[Entries taken from a collection]
····················

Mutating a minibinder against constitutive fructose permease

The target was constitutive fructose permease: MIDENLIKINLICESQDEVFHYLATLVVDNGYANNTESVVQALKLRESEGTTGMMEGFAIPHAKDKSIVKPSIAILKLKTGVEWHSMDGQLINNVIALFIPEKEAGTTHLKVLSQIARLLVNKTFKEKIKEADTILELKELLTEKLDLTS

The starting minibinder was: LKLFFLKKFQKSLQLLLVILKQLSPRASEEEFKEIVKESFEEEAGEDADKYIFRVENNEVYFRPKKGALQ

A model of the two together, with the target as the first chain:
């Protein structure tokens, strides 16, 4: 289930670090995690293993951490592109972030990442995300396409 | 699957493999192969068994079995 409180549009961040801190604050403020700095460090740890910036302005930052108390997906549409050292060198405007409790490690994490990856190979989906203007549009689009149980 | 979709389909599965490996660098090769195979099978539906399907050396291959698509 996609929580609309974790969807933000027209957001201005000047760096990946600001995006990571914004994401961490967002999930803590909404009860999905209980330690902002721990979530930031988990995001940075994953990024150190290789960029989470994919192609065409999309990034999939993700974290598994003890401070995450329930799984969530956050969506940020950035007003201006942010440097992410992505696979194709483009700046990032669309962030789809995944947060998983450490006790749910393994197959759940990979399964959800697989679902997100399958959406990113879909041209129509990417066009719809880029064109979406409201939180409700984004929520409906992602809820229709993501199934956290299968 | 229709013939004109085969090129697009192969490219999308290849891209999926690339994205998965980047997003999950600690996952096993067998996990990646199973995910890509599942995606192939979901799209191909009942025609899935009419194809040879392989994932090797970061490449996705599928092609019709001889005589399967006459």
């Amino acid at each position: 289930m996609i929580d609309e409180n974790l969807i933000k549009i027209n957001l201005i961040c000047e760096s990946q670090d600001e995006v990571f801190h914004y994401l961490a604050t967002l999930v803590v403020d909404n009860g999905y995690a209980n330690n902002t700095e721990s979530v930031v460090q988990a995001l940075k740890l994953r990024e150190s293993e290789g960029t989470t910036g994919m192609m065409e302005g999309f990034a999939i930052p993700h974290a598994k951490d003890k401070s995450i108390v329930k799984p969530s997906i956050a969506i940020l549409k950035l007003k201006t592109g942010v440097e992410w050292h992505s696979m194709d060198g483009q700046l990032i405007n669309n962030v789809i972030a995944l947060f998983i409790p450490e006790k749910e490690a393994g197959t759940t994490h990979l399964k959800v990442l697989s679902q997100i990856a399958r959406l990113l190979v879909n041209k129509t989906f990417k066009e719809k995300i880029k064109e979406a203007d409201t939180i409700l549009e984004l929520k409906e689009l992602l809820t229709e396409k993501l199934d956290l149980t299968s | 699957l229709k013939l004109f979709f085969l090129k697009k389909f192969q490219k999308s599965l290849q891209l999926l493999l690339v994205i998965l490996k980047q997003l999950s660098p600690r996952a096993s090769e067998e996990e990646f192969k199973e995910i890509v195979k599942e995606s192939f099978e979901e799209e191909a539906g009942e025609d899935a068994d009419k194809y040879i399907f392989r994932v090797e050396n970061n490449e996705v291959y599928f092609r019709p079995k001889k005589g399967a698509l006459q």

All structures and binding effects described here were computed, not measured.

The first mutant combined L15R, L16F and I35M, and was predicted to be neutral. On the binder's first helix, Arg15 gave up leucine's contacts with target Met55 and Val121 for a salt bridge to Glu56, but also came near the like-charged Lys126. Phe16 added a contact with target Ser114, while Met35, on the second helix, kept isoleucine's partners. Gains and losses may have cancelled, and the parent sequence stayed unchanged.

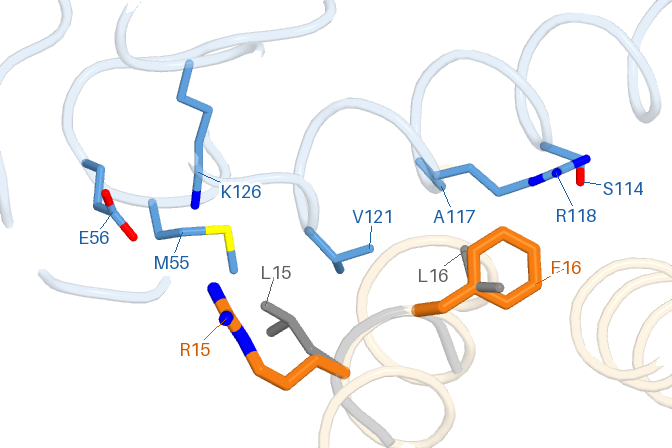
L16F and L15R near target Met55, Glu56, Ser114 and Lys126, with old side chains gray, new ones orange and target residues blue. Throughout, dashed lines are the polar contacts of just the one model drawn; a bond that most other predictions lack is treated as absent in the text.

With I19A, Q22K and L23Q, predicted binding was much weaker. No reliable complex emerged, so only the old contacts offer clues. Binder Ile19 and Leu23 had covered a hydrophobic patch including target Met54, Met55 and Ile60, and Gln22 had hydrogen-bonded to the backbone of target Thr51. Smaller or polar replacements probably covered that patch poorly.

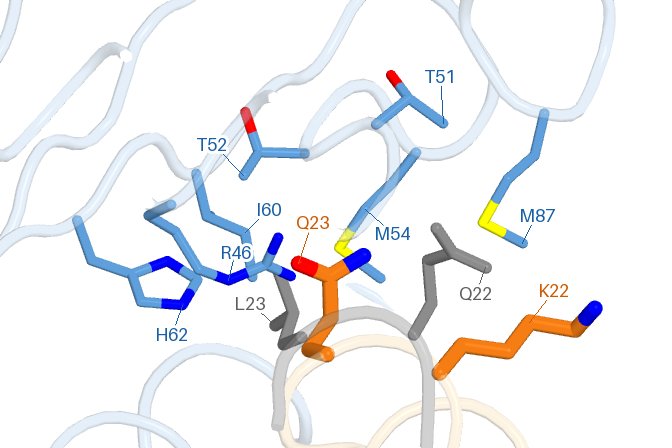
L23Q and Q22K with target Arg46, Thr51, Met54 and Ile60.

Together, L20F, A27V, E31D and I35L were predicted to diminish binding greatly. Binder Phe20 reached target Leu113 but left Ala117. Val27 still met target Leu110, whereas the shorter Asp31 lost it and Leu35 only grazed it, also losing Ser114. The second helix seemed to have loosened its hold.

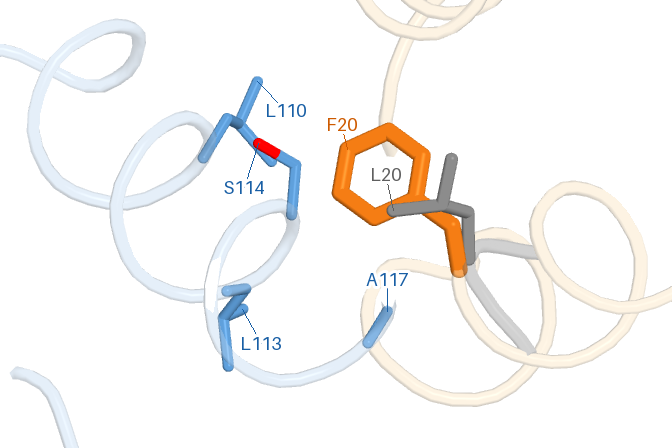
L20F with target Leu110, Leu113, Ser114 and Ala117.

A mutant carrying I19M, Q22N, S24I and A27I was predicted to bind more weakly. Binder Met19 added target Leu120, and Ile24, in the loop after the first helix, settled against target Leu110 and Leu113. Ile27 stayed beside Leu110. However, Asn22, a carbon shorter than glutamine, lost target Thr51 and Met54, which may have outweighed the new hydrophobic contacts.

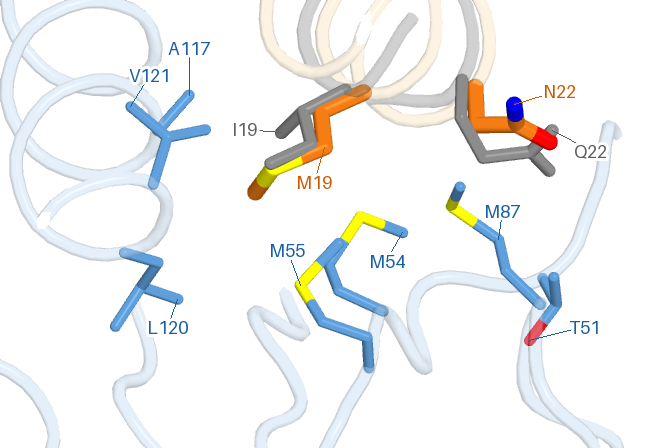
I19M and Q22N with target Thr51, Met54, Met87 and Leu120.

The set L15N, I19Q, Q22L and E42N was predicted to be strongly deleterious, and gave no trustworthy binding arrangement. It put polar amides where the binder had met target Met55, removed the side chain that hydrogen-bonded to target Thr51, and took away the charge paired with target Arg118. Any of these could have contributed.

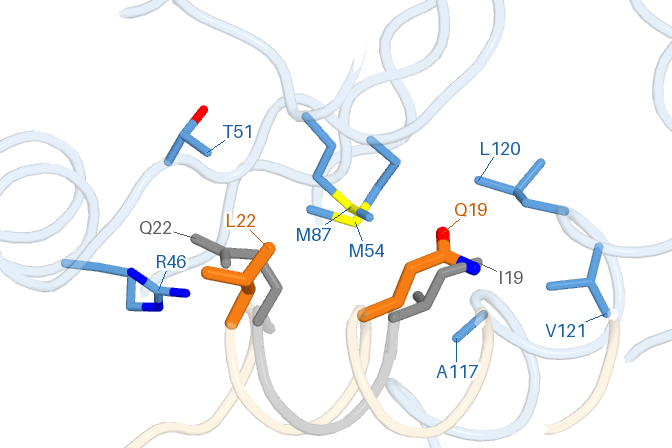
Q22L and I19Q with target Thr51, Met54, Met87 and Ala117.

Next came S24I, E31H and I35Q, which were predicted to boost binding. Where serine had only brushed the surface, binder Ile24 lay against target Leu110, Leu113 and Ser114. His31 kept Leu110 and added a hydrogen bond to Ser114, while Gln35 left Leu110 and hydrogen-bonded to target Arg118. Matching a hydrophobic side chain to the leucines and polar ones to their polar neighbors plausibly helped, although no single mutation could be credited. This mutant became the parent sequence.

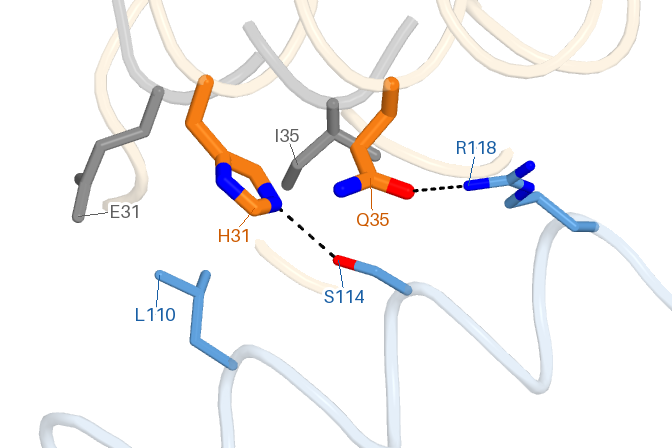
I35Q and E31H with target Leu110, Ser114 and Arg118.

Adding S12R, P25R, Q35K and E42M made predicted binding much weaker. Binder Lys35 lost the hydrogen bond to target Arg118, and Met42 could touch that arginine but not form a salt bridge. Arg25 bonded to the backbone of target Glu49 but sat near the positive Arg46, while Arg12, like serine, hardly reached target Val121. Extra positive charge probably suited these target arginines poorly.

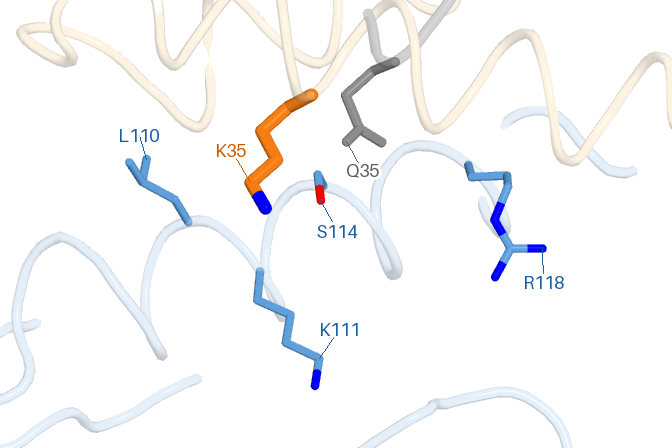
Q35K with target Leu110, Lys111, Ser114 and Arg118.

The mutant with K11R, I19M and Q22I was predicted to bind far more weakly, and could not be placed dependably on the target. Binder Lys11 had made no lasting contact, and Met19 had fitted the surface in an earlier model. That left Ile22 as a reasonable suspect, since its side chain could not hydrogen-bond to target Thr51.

····················

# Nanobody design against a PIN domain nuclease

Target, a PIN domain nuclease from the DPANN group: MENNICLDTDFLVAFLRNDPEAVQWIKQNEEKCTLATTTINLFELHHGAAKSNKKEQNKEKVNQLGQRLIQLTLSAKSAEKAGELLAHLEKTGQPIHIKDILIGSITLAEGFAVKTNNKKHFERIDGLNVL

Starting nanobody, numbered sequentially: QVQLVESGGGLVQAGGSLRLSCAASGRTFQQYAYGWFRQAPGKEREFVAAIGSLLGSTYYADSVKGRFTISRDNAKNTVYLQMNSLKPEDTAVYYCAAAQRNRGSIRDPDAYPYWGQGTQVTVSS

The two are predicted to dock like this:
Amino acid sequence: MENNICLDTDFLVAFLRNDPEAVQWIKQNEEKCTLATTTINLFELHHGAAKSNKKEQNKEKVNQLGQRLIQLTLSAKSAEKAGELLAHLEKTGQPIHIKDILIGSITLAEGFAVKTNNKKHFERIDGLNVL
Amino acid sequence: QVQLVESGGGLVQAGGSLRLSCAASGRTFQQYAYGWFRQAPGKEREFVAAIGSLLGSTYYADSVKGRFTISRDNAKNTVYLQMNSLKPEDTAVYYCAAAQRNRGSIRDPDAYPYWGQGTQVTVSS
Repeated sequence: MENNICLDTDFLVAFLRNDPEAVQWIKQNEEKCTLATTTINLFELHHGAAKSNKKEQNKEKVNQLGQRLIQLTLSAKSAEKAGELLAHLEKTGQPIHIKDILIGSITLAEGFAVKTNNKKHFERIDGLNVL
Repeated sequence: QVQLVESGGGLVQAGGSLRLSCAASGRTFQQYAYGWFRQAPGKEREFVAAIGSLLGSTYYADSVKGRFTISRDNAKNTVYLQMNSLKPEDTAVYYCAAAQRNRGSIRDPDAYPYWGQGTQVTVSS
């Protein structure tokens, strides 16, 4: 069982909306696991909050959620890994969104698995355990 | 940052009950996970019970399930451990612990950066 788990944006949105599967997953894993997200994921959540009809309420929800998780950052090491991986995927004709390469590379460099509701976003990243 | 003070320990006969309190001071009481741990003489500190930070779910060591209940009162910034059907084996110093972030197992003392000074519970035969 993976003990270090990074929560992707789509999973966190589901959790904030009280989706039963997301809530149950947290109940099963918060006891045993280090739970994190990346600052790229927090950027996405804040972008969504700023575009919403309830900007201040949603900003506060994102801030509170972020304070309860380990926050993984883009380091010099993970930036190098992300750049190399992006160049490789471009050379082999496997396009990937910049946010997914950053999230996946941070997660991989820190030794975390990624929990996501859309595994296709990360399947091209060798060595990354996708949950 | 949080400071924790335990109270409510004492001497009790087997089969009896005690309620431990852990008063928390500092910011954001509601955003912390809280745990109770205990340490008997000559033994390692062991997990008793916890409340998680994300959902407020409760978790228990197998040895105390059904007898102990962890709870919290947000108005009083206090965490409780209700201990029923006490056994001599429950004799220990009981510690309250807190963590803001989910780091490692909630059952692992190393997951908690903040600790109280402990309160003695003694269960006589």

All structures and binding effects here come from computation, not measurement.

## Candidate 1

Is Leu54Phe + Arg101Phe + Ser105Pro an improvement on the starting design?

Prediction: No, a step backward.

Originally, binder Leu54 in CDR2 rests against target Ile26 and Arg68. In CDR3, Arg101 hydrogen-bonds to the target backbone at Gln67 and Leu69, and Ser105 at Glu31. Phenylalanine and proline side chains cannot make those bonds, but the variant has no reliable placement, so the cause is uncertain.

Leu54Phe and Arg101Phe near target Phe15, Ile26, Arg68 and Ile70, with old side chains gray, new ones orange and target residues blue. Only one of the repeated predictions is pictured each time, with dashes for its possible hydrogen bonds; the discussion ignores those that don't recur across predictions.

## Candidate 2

····················

» Task details
Looking back over the data above, restate word for word the lines that begin at the line with "Mutating a minibinder" and end at the line with "A model of the", inclusive.

» Answer box
Mutating a minibinder against constitutive fructose permease

The target was constitutive fructose permease: MIDENLIKINLICESQDEVFHYLATLVVDNGYANNTESVVQALKLRESEGTTGMMEGFAIPHAKDKSIVKPSIAILKLKTGVEWHSMDGQLINNVIALFIPEKEAGTTHLKVLSQIARLLVNKTFKEKIKEADTILELKELLTEKLDLTS

The starting minibinder was: LKLFFLKKFQKSLQLLLVILKQLSPRASEEEFKEIVKESFEEEAGEDADKYIFRVENNEVYFRPKKGALQ

A model of the two together, with the target as the first chain:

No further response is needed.